“怎么?在他面前被操是不是让你觉得很爽?”感受到程晓安淌出来的淫水更多,男人把视线看向了身下一脸淫态注视着宴子夜的程晓安。
他说不上来自己是气愤还是痛快,这种矛盾的感觉让他心里难得的发酸发痛,可是鸡巴却变得更硬更胀,胸腔里仿佛着了一团火。
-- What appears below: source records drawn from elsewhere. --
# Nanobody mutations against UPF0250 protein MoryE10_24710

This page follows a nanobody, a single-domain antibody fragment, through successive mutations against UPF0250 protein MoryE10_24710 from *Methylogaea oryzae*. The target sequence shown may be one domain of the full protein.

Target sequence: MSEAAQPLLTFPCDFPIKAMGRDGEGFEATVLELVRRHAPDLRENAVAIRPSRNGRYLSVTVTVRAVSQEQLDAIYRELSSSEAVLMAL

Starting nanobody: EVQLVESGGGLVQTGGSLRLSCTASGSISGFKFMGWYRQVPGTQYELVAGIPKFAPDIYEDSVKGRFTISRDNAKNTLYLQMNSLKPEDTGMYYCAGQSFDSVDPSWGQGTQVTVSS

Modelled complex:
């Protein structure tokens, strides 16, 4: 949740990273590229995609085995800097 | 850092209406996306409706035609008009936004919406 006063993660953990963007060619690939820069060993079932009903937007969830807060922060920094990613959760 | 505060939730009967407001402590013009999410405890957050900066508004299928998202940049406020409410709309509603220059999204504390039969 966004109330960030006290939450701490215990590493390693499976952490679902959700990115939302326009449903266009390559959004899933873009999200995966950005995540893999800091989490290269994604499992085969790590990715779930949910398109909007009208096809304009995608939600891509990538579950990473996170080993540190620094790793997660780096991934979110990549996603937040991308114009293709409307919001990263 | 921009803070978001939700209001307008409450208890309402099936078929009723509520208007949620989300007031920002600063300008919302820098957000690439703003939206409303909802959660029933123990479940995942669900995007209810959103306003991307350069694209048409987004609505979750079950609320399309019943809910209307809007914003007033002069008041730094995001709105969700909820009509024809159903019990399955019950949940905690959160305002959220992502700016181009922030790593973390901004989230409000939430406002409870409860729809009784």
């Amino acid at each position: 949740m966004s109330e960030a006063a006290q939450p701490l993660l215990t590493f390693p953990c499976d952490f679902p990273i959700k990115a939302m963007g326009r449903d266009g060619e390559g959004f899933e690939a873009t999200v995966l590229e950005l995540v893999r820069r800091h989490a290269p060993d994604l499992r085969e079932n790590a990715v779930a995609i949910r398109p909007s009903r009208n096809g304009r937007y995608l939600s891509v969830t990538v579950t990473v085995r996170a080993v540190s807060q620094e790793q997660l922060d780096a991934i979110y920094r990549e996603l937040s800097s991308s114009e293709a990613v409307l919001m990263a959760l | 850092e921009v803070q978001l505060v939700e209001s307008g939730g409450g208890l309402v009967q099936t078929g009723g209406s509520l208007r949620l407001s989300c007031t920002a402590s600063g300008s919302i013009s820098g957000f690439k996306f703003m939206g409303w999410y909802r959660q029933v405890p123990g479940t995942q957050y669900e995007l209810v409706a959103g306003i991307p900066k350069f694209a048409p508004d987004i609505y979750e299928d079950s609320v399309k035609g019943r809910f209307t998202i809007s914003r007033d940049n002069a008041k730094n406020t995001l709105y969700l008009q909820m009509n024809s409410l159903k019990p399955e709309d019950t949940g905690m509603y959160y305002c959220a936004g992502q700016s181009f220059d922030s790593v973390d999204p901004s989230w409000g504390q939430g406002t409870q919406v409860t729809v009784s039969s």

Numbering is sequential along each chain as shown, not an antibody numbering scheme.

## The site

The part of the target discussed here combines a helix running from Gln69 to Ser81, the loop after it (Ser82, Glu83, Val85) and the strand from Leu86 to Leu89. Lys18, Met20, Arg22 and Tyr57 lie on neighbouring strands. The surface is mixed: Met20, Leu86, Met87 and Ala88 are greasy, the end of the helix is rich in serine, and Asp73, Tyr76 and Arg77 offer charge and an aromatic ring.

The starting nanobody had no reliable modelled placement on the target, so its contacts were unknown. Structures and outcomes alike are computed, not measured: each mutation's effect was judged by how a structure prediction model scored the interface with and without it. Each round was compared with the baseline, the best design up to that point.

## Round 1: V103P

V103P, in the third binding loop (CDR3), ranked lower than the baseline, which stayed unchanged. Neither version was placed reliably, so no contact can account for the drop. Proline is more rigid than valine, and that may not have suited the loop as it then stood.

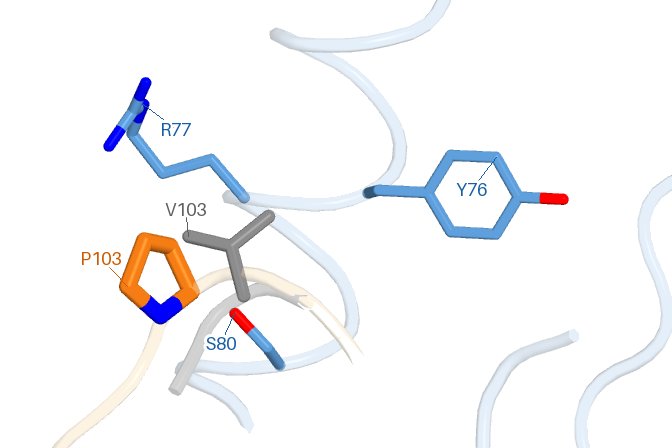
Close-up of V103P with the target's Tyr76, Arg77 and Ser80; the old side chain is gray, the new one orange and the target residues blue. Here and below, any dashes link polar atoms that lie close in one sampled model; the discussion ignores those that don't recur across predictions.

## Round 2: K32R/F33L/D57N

身下的动作也开始不管不顾的放肆了起来。
他快速大力的顶撞着那口窄滑淫荡的小逼,手指跟着操干的鸡巴一起挤进了逼穴之中,感受着内壁的包裹。
“你他妈的骚成什么了?干脆叫醒他吧,让他看看你被干的有多淫荡?沙发都快被你湿透了贱逼!是不是想让他醒过来和我一起操你?
他怕是真的醒过来能恨不得掐死你,然后趁着你没死透还热乎着,把几鸡巴最后一次插进你的屁眼里和我一块干烂了你这个小婊子骚货!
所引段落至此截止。